Snowbasin, which is owned by Sun Valley, doesn’t have any on-mountain lodging. People either stay nearby in Ogden or in Salt Lake City. Another plus: lift tickets are 20 per cent less than at Park City Resorts. And everyone is so nice! I found that out first hand when I skied right off a trail—trying to avoid a child—and landed in powder up to my chest. It took a ski patroller and two instructors to pull me out—our legs kept sinking down and getting stuck!
“What kind of adventure do you ant to have today?” Laurie Morgan had asked me when we met up in the morning. I wasn’t planning to get stuck in the powder.

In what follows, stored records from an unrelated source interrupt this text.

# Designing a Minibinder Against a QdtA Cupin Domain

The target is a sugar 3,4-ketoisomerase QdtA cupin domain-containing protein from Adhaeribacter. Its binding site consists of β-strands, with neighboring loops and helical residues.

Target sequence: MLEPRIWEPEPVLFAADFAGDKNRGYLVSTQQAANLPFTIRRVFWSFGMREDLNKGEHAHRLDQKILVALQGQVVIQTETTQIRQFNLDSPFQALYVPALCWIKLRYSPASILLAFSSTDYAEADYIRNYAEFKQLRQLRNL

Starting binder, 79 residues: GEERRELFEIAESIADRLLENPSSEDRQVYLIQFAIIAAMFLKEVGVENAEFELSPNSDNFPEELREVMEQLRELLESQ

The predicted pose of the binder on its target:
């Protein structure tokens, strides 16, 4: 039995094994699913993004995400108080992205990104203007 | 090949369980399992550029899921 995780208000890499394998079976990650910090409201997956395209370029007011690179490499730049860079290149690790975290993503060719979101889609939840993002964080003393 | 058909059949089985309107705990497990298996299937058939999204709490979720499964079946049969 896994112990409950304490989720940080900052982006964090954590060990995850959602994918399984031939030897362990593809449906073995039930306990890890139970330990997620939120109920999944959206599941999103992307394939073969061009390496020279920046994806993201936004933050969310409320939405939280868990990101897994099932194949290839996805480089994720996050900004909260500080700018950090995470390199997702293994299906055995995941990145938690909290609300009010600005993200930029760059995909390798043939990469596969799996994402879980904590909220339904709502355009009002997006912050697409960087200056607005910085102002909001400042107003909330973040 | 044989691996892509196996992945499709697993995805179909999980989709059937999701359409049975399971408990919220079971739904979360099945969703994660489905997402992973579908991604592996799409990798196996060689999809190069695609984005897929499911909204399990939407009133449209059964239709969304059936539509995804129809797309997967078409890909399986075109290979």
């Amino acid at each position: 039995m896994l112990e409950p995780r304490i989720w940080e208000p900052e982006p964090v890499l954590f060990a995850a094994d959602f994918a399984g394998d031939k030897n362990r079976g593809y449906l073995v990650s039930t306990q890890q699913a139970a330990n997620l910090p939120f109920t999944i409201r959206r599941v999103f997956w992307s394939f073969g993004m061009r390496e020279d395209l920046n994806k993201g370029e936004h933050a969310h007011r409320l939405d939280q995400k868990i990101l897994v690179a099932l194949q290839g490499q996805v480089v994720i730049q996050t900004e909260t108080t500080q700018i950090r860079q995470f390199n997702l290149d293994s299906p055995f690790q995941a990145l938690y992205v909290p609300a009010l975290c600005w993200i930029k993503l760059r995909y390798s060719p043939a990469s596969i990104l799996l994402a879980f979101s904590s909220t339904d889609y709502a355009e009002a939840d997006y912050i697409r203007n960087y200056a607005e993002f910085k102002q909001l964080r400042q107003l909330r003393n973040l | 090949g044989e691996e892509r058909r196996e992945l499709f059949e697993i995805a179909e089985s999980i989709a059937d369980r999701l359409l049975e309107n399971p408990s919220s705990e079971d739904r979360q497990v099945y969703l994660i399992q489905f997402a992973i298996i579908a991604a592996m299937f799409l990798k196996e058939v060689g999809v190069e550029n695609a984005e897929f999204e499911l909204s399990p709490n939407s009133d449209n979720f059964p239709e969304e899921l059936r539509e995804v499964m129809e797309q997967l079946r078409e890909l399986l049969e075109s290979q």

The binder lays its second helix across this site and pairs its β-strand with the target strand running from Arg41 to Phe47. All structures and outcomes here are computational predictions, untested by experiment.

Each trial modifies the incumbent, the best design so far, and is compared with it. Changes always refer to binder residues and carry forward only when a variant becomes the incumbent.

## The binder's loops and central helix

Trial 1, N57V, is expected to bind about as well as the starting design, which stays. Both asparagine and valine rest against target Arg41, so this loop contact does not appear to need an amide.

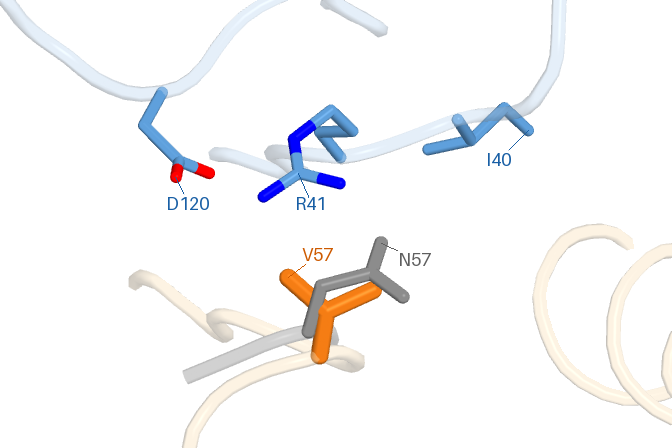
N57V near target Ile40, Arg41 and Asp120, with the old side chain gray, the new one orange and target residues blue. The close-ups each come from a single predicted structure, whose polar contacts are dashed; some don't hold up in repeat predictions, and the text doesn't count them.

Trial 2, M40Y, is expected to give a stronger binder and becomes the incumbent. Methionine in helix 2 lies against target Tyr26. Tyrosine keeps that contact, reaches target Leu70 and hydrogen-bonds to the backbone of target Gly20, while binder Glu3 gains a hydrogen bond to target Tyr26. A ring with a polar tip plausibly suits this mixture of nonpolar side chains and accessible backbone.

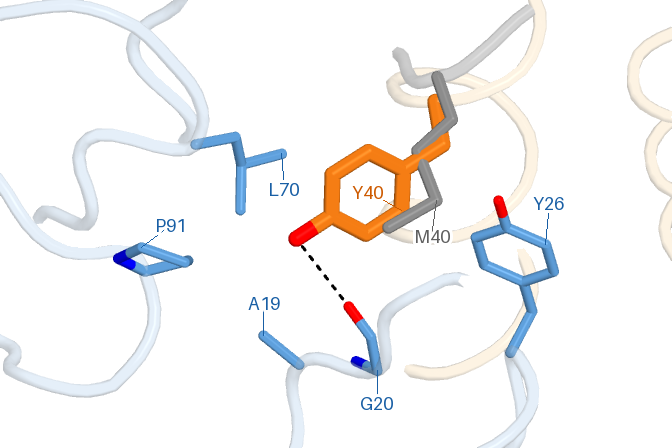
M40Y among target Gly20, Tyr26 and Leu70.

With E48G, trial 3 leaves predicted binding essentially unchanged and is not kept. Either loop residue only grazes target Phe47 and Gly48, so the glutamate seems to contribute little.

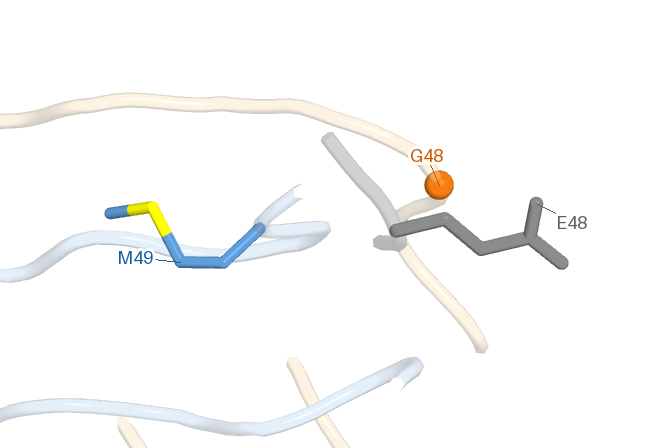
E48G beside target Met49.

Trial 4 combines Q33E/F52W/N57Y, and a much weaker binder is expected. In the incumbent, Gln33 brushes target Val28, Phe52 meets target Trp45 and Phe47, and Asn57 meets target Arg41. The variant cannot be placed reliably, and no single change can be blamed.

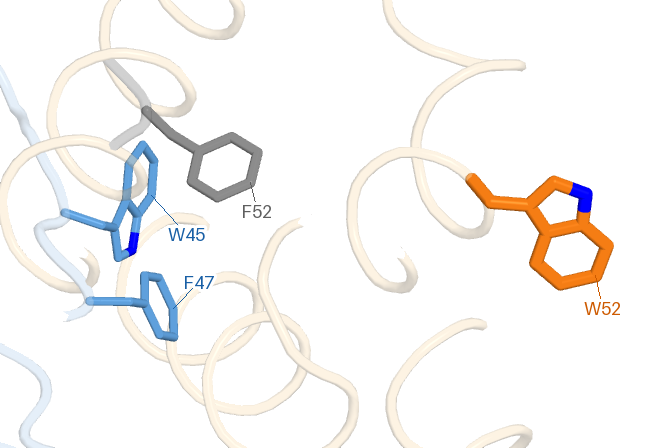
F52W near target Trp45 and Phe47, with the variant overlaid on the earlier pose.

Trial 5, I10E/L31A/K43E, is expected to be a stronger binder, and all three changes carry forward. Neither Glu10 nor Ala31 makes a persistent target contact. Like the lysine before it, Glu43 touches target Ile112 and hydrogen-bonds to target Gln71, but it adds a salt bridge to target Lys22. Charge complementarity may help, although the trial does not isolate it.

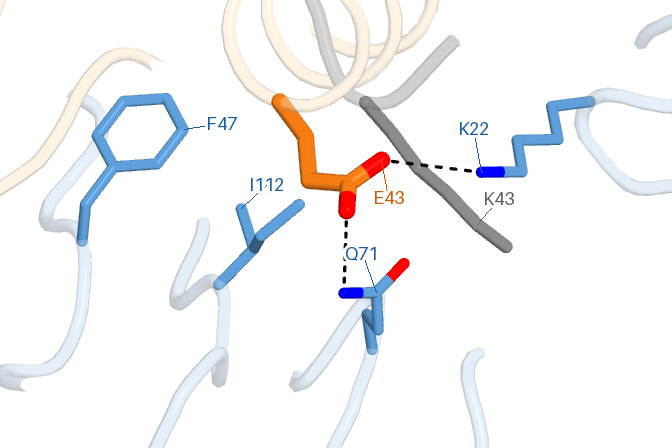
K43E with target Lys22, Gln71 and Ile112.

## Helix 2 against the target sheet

Truth be told, it was only my second morning on skis this season, it was dumping snow and I wasn’t feeling too confident. But two runs later from the top of the mountain—I loved that the gondola kept us warm—I was smiling— and still smiling after I got pulled out from where I’d fallen off the trail.
I like that the kids’ ski school is relatively small (there is also day care starting at six months and that Terrie Hanrahan, who supervises the children’s ski school , has 33 years of experience. Group kids’ lessons start at age four but a parent can get a private lesson for a three year old.
There’s plenty to ski here—2,830 acres with a vertical drop of 2,915 feet, 11 ski lifts, 104 ski runs, 4 terrain parks and a tubing hill. Did I mention this resort gets 300 inches of snow a year? Did I mention the mountain –even on this spectacular powder day—wasn’t crowded?
Snowbasin, I learn, is famous for its bowls, glade runs and powder stashes. For 11-year-old Emma Morgan, that meant “The Griz”—the Grizzly Downhill.
We leave Snowbasin after skiing to try another adventure—indoor skydiving at I Fly Utah where there is also a flow rider, climbing walls and Gold’s Gym—all part of the Salomon Center and a revitalized downtown Ogden that includes a quaint downtown packed with restaurants—all started when one couple decided to open Roosters, a restaurant and microbrewery in what was a derelict neighborhood.
It certainly Isn’t that anymore.
As I eat dinner, I think about all the unplanned adventures I’d had today–Fresh Tracks after a snow cat groomed the Snowbasin run following the epic snow, laughing with instructors and ski patrollers who helped me get out of the waist-deep snow that I’d tumbled into off-piste and lastly, and discovering Ogden, a town I’d never before visited.
I passed on the indoor sky diving. There are only so many adventures you can have in in one day.